### EXERCISE GOAL
In the data below, begin at the line with "Alanine 32 to proline and asparagine 100 to lysine, with" and stop after the line with "Arginine 30 to histidine, with"; output those lines exactly and no pictures.

Stored items:

↓

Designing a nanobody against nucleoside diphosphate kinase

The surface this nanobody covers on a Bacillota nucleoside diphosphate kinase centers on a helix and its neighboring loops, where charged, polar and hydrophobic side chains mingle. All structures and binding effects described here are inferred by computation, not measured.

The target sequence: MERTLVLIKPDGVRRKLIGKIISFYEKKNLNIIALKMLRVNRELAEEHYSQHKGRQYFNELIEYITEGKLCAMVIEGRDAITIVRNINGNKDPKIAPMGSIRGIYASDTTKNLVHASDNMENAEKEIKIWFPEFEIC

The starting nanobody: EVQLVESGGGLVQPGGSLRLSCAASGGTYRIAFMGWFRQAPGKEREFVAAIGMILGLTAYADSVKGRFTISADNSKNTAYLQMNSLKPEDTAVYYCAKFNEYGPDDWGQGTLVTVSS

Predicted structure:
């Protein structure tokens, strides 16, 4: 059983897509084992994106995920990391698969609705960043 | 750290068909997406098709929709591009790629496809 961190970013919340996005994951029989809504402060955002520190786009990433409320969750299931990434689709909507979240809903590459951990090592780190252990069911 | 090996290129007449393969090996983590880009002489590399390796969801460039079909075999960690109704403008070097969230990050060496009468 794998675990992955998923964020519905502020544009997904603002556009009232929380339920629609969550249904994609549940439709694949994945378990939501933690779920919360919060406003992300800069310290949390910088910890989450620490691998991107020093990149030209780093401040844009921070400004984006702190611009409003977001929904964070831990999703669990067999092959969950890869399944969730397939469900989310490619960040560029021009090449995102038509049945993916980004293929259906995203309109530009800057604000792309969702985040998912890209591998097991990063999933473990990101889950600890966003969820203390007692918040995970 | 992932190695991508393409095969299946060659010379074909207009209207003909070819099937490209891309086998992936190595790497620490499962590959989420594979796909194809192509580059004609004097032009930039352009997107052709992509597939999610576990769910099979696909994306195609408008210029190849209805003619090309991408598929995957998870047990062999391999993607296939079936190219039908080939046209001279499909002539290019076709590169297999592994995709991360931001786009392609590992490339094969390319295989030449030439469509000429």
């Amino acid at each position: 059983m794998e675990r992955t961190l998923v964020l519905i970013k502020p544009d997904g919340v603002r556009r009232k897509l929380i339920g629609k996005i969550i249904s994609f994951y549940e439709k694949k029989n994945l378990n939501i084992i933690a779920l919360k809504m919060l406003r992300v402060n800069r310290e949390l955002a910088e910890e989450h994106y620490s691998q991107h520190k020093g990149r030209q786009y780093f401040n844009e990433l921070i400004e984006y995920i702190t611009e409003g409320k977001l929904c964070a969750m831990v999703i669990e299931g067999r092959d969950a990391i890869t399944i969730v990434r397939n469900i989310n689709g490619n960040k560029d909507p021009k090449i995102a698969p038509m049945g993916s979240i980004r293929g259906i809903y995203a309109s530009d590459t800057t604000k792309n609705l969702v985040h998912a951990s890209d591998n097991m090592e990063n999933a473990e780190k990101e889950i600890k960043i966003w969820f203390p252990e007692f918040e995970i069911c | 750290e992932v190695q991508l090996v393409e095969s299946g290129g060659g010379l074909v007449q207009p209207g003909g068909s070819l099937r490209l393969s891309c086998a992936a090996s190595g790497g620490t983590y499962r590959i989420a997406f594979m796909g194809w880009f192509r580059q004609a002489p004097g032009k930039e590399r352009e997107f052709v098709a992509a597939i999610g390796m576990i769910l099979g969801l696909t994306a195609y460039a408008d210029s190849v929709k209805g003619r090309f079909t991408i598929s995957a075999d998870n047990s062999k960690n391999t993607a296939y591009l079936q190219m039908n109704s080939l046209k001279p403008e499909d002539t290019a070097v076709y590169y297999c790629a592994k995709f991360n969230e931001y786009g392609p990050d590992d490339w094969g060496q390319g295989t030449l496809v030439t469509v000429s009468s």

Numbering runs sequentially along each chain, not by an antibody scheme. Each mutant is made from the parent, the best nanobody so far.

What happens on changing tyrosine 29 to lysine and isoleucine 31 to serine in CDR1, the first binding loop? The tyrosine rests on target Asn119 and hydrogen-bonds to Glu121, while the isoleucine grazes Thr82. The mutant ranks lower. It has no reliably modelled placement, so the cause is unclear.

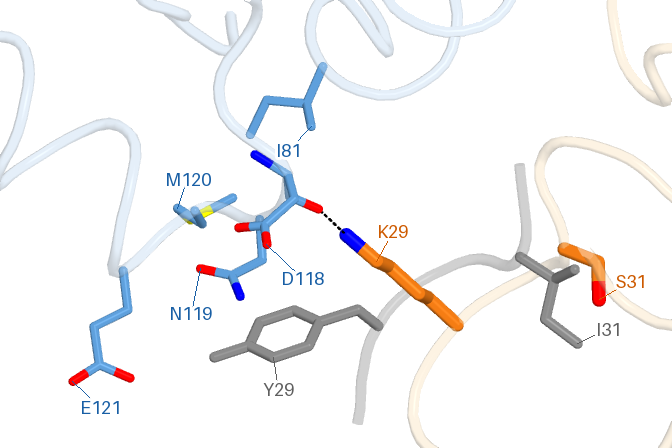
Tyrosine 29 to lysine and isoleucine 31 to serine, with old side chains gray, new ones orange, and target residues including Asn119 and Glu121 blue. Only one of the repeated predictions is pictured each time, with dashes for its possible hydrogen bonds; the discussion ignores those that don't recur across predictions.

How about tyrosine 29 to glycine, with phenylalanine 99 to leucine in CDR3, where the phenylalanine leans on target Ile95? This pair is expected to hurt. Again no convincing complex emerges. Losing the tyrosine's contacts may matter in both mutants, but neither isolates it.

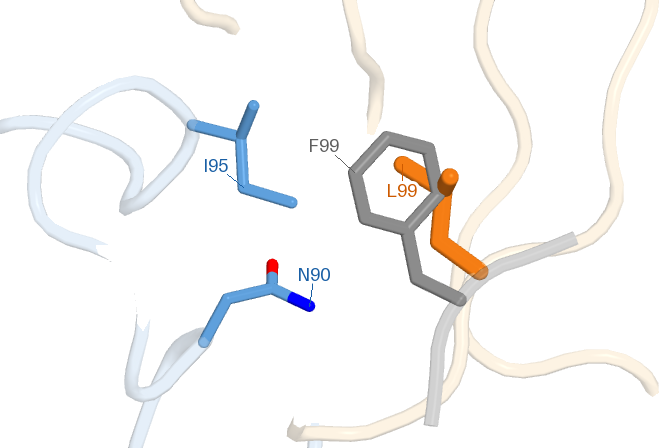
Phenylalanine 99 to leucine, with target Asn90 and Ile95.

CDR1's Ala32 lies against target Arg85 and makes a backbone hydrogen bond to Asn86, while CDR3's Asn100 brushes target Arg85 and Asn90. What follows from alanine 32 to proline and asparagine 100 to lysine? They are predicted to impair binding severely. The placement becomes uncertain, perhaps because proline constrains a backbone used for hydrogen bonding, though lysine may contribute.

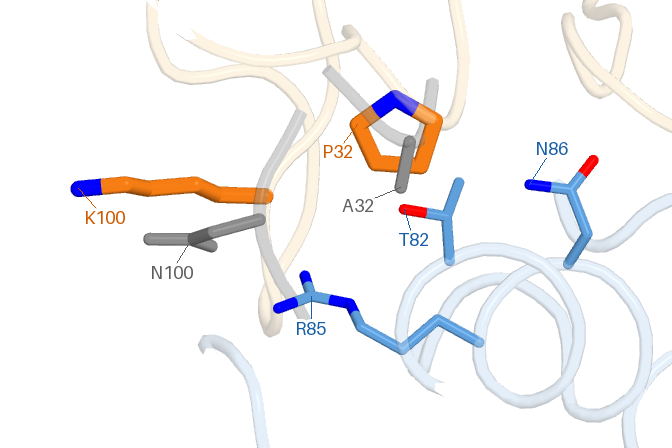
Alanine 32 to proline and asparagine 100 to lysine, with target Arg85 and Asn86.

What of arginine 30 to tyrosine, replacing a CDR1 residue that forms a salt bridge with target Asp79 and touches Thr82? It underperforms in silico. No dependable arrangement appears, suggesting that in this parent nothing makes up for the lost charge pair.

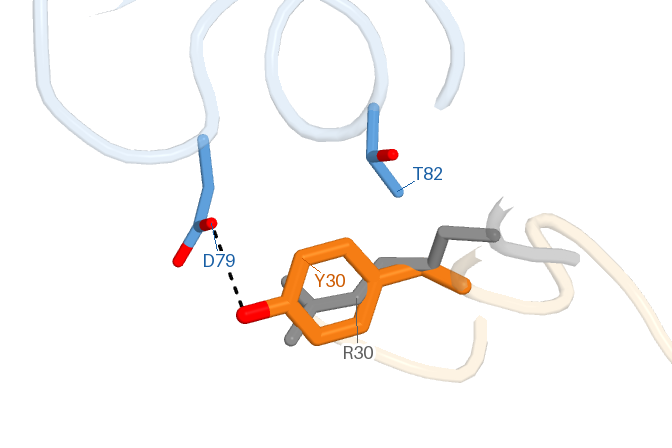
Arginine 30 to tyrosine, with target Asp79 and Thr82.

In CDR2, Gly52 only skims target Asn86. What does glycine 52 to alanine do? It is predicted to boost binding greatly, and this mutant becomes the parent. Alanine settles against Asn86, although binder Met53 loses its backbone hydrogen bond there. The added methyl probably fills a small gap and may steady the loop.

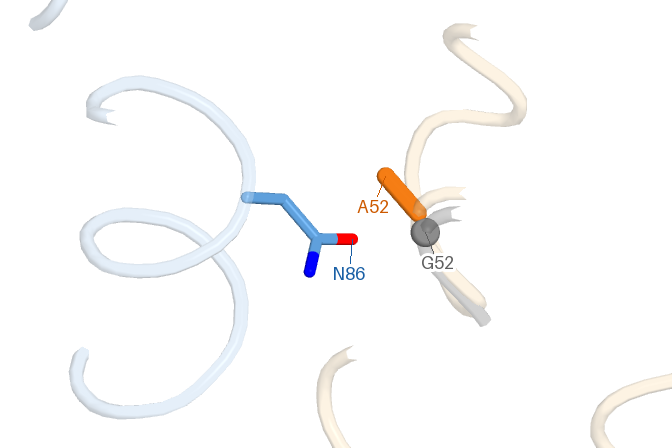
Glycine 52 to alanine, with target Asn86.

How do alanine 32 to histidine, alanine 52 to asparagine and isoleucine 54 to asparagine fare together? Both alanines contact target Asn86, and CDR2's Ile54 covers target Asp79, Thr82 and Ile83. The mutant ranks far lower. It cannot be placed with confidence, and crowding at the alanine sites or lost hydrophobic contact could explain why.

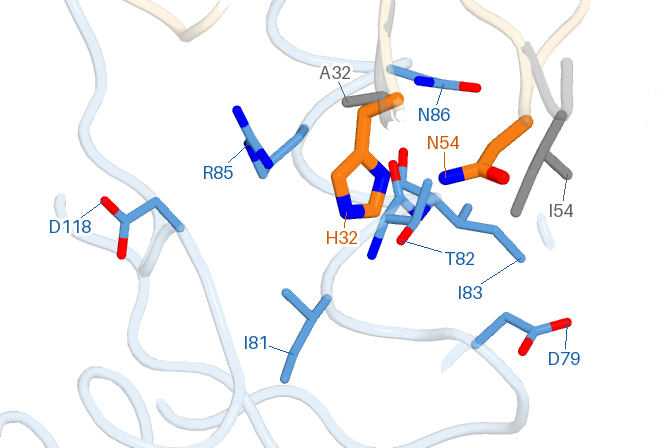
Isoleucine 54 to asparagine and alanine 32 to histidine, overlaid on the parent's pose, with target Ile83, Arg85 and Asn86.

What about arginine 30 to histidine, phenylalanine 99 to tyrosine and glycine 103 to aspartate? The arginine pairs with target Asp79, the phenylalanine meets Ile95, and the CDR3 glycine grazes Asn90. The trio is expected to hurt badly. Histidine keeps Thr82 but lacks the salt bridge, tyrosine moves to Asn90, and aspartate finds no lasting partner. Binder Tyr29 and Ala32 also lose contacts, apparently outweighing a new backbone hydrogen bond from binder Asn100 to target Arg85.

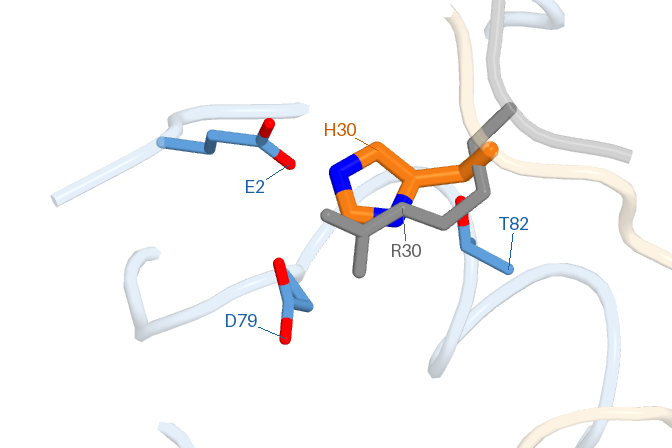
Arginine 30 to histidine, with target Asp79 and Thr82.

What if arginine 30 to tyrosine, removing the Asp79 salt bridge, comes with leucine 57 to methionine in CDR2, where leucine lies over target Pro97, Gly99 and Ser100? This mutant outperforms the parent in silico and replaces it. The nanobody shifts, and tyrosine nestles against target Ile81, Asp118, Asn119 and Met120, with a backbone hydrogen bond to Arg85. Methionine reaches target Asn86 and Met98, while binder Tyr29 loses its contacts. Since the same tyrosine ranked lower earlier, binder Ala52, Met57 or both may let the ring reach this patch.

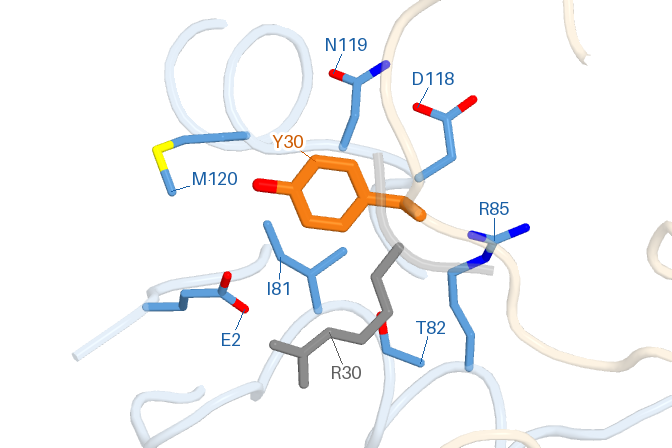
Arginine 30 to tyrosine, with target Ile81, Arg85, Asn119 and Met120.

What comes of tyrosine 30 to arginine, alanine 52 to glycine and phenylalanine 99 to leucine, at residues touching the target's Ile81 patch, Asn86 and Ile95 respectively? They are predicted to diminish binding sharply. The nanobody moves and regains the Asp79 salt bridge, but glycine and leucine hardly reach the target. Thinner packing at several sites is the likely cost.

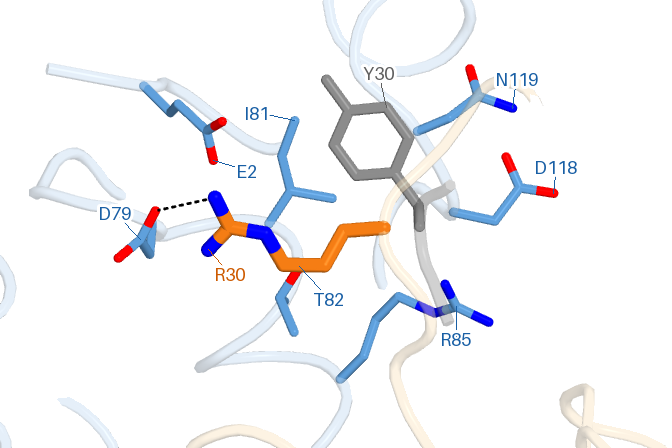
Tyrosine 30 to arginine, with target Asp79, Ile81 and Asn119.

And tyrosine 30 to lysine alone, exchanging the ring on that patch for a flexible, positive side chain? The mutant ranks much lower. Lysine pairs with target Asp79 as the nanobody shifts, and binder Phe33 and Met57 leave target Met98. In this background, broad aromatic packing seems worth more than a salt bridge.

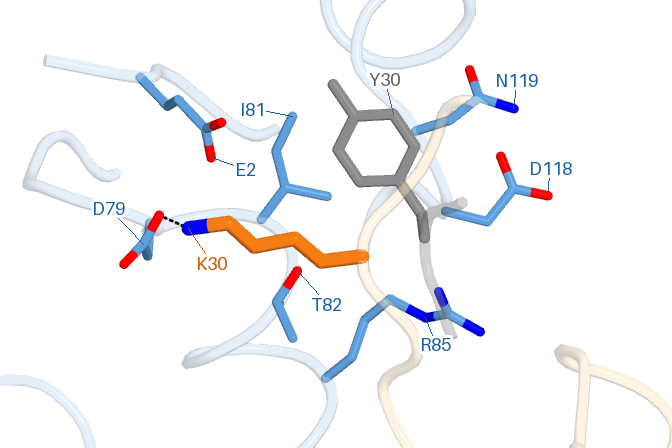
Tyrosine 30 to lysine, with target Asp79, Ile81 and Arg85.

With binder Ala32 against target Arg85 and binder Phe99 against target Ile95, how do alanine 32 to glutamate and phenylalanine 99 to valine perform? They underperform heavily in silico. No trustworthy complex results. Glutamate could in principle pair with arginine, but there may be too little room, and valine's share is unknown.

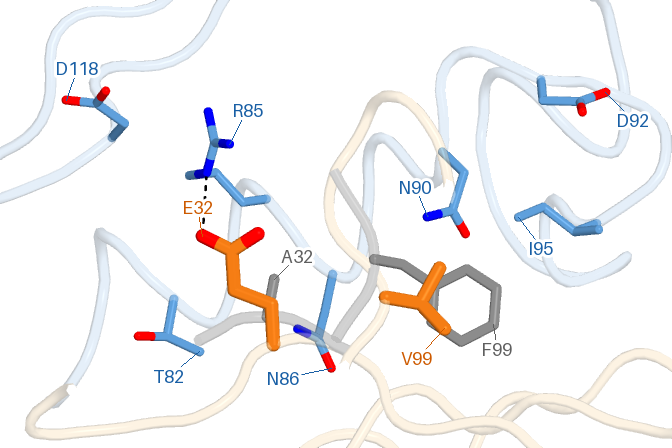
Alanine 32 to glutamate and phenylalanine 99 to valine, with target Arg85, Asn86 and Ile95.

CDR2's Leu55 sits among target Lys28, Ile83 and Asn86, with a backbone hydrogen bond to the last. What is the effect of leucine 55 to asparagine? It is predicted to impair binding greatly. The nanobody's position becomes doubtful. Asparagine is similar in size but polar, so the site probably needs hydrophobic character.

↑

### WRITTEN ANSWER
Alanine 32 to proline and asparagine 100 to lysine, with target Arg85 and Asn86.

What of arginine 30 to tyrosine, replacing a CDR1 residue that forms a salt bridge with target Asp79 and touches Thr82? It underperforms in silico. No dependable arrangement appears, suggesting that in this parent nothing makes up for the lost charge pair.

Arginine 30 to tyrosine, with target Asp79 and Thr82.

In CDR2, Gly52 only skims target Asn86. What does glycine 52 to alanine do? It is predicted to boost binding greatly, and this mutant becomes the parent. Alanine settles against Asn86, although binder Met53 loses its backbone hydrogen bond there. The added methyl probably fills a small gap and may steady the loop.

Glycine 52 to alanine, with target Asn86.

How do alanine 32 to histidine, alanine 52 to asparagine and isoleucine 54 to asparagine fare together? Both alanines contact target Asn86, and CDR2's Ile54 covers target Asp79, Thr82 and Ile83. The mutant ranks far lower. It cannot be placed with confidence, and crowding at the alanine sites or lost hydrophobic contact could explain why.

Isoleucine 54 to asparagine and alanine 32 to histidine, overlaid on the parent's pose, with target Ile83, Arg85 and Asn86.

What about arginine 30 to histidine, phenylalanine 99 to tyrosine and glycine 103 to aspartate? The arginine pairs with target Asp79, the phenylalanine meets Ile95, and the CDR3 glycine grazes Asn90. The trio is expected to hurt badly. Histidine keeps Thr82 but lacks the salt bridge, tyrosine moves to Asn90, and aspartate finds no lasting partner. Binder Tyr29 and Ala32 also lose contacts, apparently outweighing a new backbone hydrogen bond from binder Asn100 to target Arg85.

Arginine 30 to histidine, with target Asp79 and Thr82.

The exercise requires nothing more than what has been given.